At the Varnum Memorial Armory Museum, we have discovered an American Revolutionary War-period letter written (dictated) by African American Thomas Nichols and signed with “his mark”. Freed from enslavement to serve in the First Rhode Island Regiment, Thomas writes to his former “master and mistress” asking for help in getting a discharge since the Revolutionary War had been “very disagreeable to my mind as well as destructive to my health.”
Thomas fought at the Battle of Rhode Island 2 years earlier and was wounded while helping to repel three Hessian charges. The letter is powerful … you can’t help but feel bad for Thomas’s plight and his desperate wish to go home. He appears to be suffering from PTSD. This is an astoundingly rare artifact from the beginnings of our nation. It also reminds us that many of the men serving and fighting for their freedom and country were people of color.
This is an astoundingly rare artifact. To our knowledge, only one other war-time letter from an African American in the American Revolutionary War exists. And, this may be the only one written by a former slave. This letter is a State and National treasure. However, it requires professional conservation work that will cost approximately $990. This work will stabilize the document physically, make it more readable, and most importantly, will make it possible to safely put it on long term display in our climate-controlled, secure museum. Framing and matting with archival grade materials and the highest quality museum glass will likely cost an additional $500 for an estimated total of $1490.
To that end, we staged a successful online fundraiser that surpassed our goal of $1,500 ($1,720 raised!) to preserve the letter.
We also experienced a fantastic moment of serendipity regarding this particular letter. On the exact day that we met our fundraising goal, we were recently joined by two U.S. Army veterans and their daughter. They were moved by many exhibits in our collection, but this letter proved to be the focal point of their tour.
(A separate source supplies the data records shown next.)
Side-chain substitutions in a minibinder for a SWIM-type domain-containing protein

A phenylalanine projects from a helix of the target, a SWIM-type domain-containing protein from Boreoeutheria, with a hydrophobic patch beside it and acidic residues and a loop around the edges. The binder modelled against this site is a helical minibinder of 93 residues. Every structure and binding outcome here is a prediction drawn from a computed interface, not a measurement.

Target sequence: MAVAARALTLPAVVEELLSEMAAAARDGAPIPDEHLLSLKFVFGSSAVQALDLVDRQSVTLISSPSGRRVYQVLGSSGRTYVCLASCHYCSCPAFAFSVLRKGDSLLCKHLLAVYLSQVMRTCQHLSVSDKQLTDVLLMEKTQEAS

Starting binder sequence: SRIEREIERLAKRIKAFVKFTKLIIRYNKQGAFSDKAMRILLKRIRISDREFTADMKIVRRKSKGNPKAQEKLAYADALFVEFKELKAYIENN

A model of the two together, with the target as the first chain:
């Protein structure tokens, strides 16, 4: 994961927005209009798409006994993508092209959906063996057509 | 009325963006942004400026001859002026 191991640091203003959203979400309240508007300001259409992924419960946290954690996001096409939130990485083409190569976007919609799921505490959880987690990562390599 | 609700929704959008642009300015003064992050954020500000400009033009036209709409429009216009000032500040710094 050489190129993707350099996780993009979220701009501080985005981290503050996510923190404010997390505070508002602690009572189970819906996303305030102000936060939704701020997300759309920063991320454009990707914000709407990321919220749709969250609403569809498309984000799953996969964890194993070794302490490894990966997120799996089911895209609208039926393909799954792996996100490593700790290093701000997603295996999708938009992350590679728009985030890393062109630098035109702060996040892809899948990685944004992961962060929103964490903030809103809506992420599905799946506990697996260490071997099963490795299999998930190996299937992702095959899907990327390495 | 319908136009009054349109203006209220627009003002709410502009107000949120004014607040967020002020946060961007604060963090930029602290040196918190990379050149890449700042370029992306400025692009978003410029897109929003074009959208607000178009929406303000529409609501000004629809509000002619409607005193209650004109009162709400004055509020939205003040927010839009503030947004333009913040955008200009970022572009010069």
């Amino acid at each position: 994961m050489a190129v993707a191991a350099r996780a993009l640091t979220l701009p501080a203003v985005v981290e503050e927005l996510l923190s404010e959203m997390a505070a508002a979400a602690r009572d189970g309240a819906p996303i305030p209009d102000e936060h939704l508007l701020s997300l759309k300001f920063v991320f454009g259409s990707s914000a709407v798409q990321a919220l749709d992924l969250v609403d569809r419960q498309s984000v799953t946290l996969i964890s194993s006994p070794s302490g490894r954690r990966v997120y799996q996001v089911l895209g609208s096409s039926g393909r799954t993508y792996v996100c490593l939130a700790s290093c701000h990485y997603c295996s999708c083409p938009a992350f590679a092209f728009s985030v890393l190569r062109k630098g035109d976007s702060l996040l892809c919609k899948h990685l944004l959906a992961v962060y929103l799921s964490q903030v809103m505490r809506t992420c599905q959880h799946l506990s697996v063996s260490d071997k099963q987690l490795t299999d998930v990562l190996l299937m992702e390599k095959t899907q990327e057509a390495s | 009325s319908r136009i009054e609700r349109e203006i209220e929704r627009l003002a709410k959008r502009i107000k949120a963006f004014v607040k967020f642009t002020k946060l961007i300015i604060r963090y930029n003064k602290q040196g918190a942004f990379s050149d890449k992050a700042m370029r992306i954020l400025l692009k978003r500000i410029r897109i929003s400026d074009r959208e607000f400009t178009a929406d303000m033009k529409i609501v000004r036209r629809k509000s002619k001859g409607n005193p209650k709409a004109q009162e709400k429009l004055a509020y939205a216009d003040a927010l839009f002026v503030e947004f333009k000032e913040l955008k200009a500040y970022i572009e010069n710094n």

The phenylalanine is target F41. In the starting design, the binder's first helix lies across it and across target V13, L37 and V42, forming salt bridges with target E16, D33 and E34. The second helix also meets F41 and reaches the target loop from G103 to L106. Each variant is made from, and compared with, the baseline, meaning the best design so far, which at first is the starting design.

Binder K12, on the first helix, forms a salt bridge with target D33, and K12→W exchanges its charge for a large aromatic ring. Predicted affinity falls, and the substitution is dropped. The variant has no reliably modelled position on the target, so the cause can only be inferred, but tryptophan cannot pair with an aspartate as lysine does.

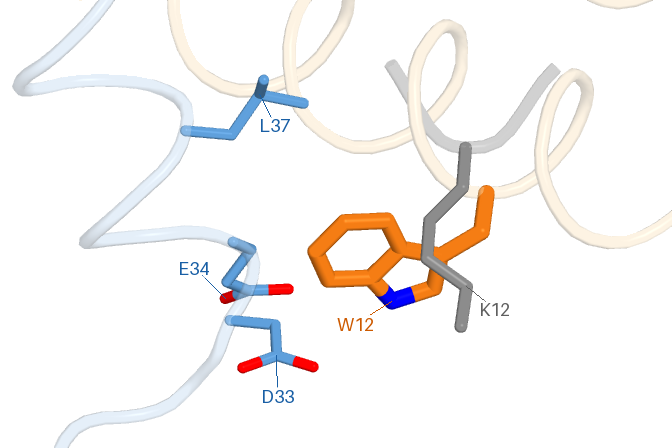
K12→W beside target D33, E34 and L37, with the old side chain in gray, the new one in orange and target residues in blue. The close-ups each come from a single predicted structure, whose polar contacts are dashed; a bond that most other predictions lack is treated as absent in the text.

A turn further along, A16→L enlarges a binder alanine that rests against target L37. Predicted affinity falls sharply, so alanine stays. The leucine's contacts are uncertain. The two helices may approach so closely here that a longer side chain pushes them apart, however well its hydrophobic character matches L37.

Moments like this is why we work so hard to preserve our local and national U.S. history!
Letter transcription (preserving the original spelling and punctuation):
“Windham January 18th 1781
Onered Master & Mistress I take this opportunity to inform you of my citiation att this time & desire your ade = after I drove 3 waggons as far as Windham I hade waggoner tookaway my bath[?] of driving & ordered me to gard ye waggons which I refused & turned back to colonel green att Covintree & ye wagoner sent back two men after me Ye Colonal did not blame me but told ye men and me to go on again & that I should take my waggon again but being over worried with this tramp I got but 3 miles further than where I left ye waggons in So. Windham att ye house of one Dan Murdock where I have been confined with my old fits But have good care taken of me But I have a desire to Return to you Not having any money Nor Clows fit to wair & all strangers to me makes it something difficult for me I have had a Doctor and a Surgans mate to me which advize me to go to xxx corps of invalids at Boston where I may be under half pay During Life Remaining in this poor State of Body But I ante able to go thether Neither do I incline to with out advice from you But I have a desire that Master or Mistress would go to Colonel Green & see if you cant git me Discharged from ye War it being very Disagreabell to my mind as well as Destructive to my helth I suppose I could ride on a horse or att least in a Slay if you could obtain a Discharge for me So that I may Return to my Master and his family again baring[?] the will of god & your pleasure So No more att this time But I Remain your humble & dutiful Thomas “N” His mark
December 31 1780 These lines I recv’d from ye Surgeon’s mate where as Thomas Nickols a soldier belonging to ye first Regiment in Rhode Island State hath been for some time attended with fits in this place & still likely to Remain unfit for military life”
Endnote on Thomas
Sadly, Thomas didn’t get to go home then. He was transferred to the Invalid Corps in February 1781 to serve in whatever capacity his illness allowed (at half pay). More research is needed to determine what his ultimate fate was during and after the War.